• **INPUT RECORDS**
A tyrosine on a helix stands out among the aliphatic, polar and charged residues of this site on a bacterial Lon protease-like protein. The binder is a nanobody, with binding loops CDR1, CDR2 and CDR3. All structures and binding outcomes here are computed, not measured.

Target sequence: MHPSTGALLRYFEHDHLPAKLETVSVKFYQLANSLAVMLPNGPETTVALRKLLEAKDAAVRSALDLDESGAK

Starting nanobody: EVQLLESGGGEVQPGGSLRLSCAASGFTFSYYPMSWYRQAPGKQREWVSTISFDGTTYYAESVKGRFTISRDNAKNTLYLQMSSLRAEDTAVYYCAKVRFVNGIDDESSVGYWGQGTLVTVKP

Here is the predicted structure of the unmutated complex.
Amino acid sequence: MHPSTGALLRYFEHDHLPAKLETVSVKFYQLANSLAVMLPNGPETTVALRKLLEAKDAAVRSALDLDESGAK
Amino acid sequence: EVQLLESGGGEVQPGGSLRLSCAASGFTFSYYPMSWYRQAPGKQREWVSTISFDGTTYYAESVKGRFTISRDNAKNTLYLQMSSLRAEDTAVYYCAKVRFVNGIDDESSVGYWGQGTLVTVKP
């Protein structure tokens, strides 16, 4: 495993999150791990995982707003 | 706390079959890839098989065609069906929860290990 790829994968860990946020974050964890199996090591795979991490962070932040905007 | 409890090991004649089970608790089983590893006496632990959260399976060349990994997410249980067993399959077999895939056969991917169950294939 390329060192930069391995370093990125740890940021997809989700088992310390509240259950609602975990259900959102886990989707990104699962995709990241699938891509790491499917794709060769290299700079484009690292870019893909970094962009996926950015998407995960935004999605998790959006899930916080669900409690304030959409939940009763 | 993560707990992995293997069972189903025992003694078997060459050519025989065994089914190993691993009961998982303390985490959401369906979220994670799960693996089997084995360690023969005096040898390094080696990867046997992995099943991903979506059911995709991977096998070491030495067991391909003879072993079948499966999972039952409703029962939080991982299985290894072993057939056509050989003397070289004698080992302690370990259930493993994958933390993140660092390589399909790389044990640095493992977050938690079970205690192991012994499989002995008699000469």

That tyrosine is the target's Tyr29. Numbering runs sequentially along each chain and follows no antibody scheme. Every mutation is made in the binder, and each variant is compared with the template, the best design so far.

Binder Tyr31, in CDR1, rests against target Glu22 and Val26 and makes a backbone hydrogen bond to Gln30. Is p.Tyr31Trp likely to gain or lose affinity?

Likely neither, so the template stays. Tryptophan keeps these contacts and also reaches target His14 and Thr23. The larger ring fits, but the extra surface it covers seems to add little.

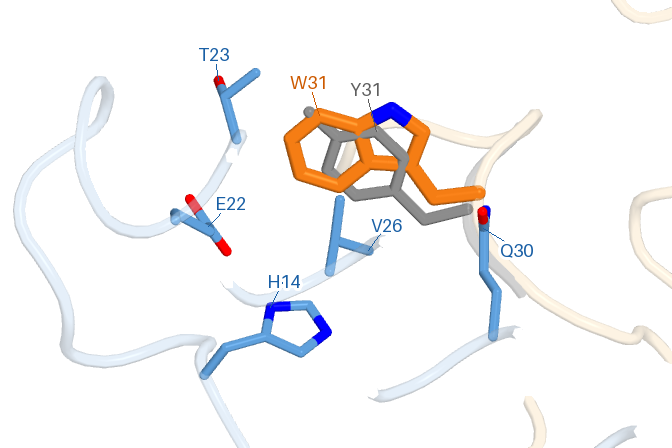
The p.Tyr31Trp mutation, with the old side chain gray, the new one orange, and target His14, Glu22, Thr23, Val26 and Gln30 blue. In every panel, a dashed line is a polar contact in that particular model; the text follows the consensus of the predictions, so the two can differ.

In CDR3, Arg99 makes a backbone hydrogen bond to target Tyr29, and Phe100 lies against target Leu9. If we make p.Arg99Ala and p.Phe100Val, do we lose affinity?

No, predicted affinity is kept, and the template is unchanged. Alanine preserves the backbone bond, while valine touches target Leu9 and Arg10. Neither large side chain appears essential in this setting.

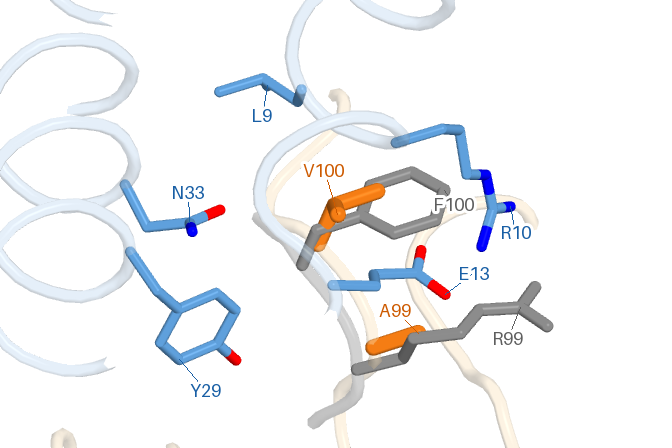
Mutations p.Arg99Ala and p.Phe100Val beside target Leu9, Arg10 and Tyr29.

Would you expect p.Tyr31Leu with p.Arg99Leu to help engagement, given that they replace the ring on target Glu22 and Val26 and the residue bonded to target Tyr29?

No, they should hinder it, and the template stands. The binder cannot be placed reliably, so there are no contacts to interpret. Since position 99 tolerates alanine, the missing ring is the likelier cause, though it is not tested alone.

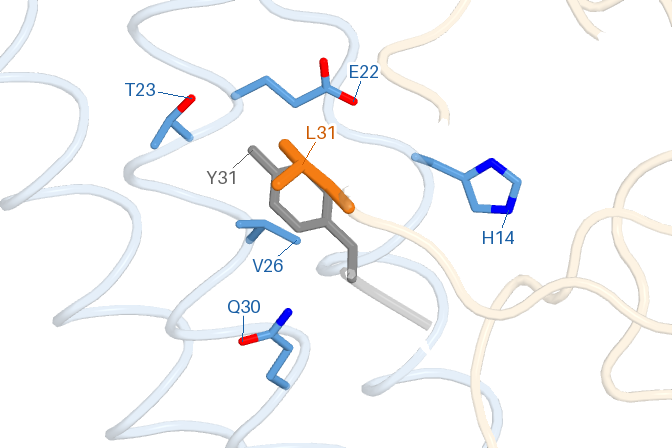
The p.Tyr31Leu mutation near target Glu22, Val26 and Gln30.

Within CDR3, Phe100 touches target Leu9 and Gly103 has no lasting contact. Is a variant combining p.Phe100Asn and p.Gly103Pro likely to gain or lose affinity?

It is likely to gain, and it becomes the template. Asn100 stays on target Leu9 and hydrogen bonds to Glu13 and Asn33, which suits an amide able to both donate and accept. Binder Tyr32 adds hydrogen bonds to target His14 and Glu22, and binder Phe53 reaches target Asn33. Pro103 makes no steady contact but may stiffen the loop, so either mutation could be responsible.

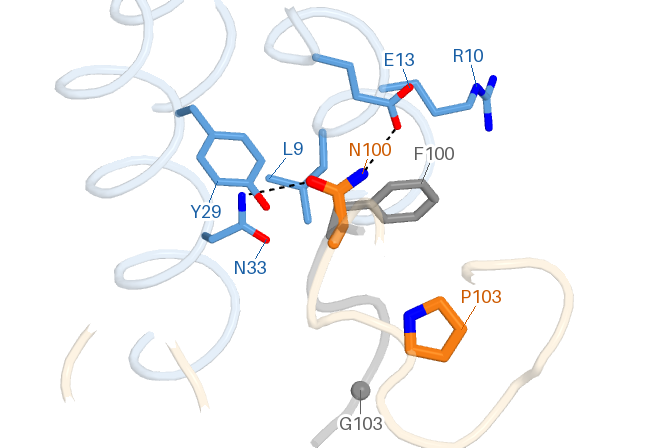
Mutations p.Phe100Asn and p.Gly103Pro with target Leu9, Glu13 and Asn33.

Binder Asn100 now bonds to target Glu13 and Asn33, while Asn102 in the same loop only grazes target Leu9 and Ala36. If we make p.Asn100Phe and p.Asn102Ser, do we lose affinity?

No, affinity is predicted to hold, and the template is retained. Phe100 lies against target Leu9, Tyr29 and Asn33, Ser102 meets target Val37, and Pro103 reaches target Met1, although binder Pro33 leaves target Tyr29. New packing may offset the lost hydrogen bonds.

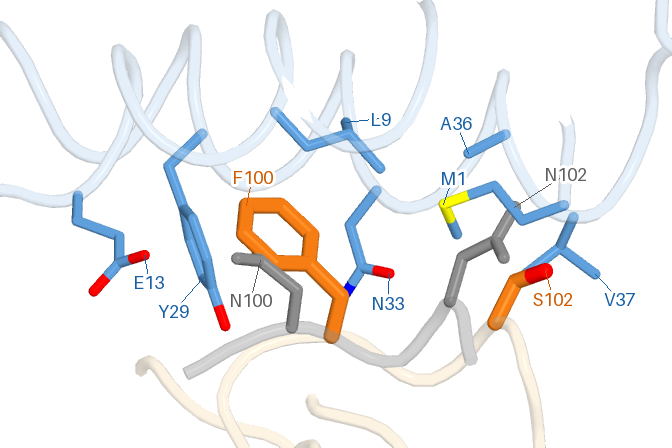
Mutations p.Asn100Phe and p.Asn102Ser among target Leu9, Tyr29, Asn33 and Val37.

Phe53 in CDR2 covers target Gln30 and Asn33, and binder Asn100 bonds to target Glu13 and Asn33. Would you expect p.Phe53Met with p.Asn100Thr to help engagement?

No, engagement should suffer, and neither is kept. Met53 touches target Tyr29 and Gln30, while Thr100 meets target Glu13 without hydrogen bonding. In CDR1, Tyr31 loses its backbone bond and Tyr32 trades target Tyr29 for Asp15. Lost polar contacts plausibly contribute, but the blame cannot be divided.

• **WHAT TO WORK ON**
Where an entry holds a picture, drop it and transcribe everything else exactly.

• **RESPONSE TO THIS EXERCISE**
A tyrosine on a helix stands out among the aliphatic, polar and charged residues of this site on a bacterial Lon protease-like protein. The binder is a nanobody, with binding loops CDR1, CDR2 and CDR3. All structures and binding outcomes here are computed, not measured.

Target sequence: MHPSTGALLRYFEHDHLPAKLETVSVKFYQLANSLAVMLPNGPETTVALRKLLEAKDAAVRSALDLDESGAK

Starting nanobody: EVQLLESGGGEVQPGGSLRLSCAASGFTFSYYPMSWYRQAPGKQREWVSTISFDGTTYYAESVKGRFTISRDNAKNTLYLQMSSLRAEDTAVYYCAKVRFVNGIDDESSVGYWGQGTLVTVKP

Here is the predicted structure of the unmutated complex.
Amino acid sequence: MHPSTGALLRYFEHDHLPAKLETVSVKFYQLANSLAVMLPNGPETTVALRKLLEAKDAAVRSALDLDESGAK
Amino acid sequence: EVQLLESGGGEVQPGGSLRLSCAASGFTFSYYPMSWYRQAPGKQREWVSTISFDGTTYYAESVKGRFTISRDNAKNTLYLQMSSLRAEDTAVYYCAKVRFVNGIDDESSVGYWGQGTLVTVKP
């Protein structure tokens, strides 16, 4: 495993999150791990995982707003 | 706390079959890839098989065609069906929860290990 790829994968860990946020974050964890199996090591795979991490962070932040905007 | 409890090991004649089970608790089983590893006496632990959260399976060349990994997410249980067993399959077999895939056969991917169950294939 390329060192930069391995370093990125740890940021997809989700088992310390509240259950609602975990259900959102886990989707990104699962995709990241699938891509790491499917794709060769290299700079484009690292870019893909970094962009996926950015998407995960935004999605998790959006899930916080669900409690304030959409939940009763 | 993560707990992995293997069972189903025992003694078997060459050519025989065994089914190993691993009961998982303390985490959401369906979220994670799960693996089997084995360690023969005096040898390094080696990867046997992995099943991903979506059911995709991977096998070491030495067991391909003879072993079948499966999972039952409703029962939080991982299985290894072993057939056509050989003397070289004698080992302690370990259930493993994958933390993140660092390589399909790389044990640095493992977050938690079970205690192991012994499989002995008699000469």

That tyrosine is the target's Tyr29. Numbering runs sequentially along each chain and follows no antibody scheme. Every mutation is made in the binder, and each variant is compared with the template, the best design so far.

Binder Tyr31, in CDR1, rests against target Glu22 and Val26 and makes a backbone hydrogen bond to Gln30. Is p.Tyr31Trp likely to gain or lose affinity?

Likely neither, so the template stays. Tryptophan keeps these contacts and also reaches target His14 and Thr23. The larger ring fits, but the extra surface it covers seems to add little.

The p.Tyr31Trp mutation, with the old side chain gray, the new one orange, and target His14, Glu22, Thr23, Val26 and Gln30 blue. In every panel, a dashed line is a polar contact in that particular model; the text follows the consensus of the predictions, so the two can differ.

In CDR3, Arg99 makes a backbone hydrogen bond to target Tyr29, and Phe100 lies against target Leu9. If we make p.Arg99Ala and p.Phe100Val, do we lose affinity?

No, predicted affinity is kept, and the template is unchanged. Alanine preserves the backbone bond, while valine touches target Leu9 and Arg10. Neither large side chain appears essential in this setting.

Mutations p.Arg99Ala and p.Phe100Val beside target Leu9, Arg10 and Tyr29.

Would you expect p.Tyr31Leu with p.Arg99Leu to help engagement, given that they replace the ring on target Glu22 and Val26 and the residue bonded to target Tyr29?

No, they should hinder it, and the template stands. The binder cannot be placed reliably, so there are no contacts to interpret. Since position 99 tolerates alanine, the missing ring is the likelier cause, though it is not tested alone.

The p.Tyr31Leu mutation near target Glu22, Val26 and Gln30.

Within CDR3, Phe100 touches target Leu9 and Gly103 has no lasting contact. Is a variant combining p.Phe100Asn and p.Gly103Pro likely to gain or lose affinity?

It is likely to gain, and it becomes the template. Asn100 stays on target Leu9 and hydrogen bonds to Glu13 and Asn33, which suits an amide able to both donate and accept. Binder Tyr32 adds hydrogen bonds to target His14 and Glu22, and binder Phe53 reaches target Asn33. Pro103 makes no steady contact but may stiffen the loop, so either mutation could be responsible.

Mutations p.Phe100Asn and p.Gly103Pro with target Leu9, Glu13 and Asn33.

Binder Asn100 now bonds to target Glu13 and Asn33, while Asn102 in the same loop only grazes target Leu9 and Ala36. If we make p.Asn100Phe and p.Asn102Ser, do we lose affinity?

No, affinity is predicted to hold, and the template is retained. Phe100 lies against target Leu9, Tyr29 and Asn33, Ser102 meets target Val37, and Pro103 reaches target Met1, although binder Pro33 leaves target Tyr29. New packing may offset the lost hydrogen bonds.

Mutations p.Asn100Phe and p.Asn102Ser among target Leu9, Tyr29, Asn33 and Val37.

Phe53 in CDR2 covers target Gln30 and Asn33, and binder Asn100 bonds to target Glu13 and Asn33. Would you expect p.Phe53Met with p.Asn100Thr to help engagement?

No, engagement should suffer, and neither is kept. Met53 touches target Tyr29 and Gln30, while Thr100 meets target Glu13 without hydrogen bonding. In CDR1, Tyr31 loses its backbone bond and Tyr32 trades target Tyr29 for Asp15. Lost polar contacts plausibly contribute, but the blame cannot be divided.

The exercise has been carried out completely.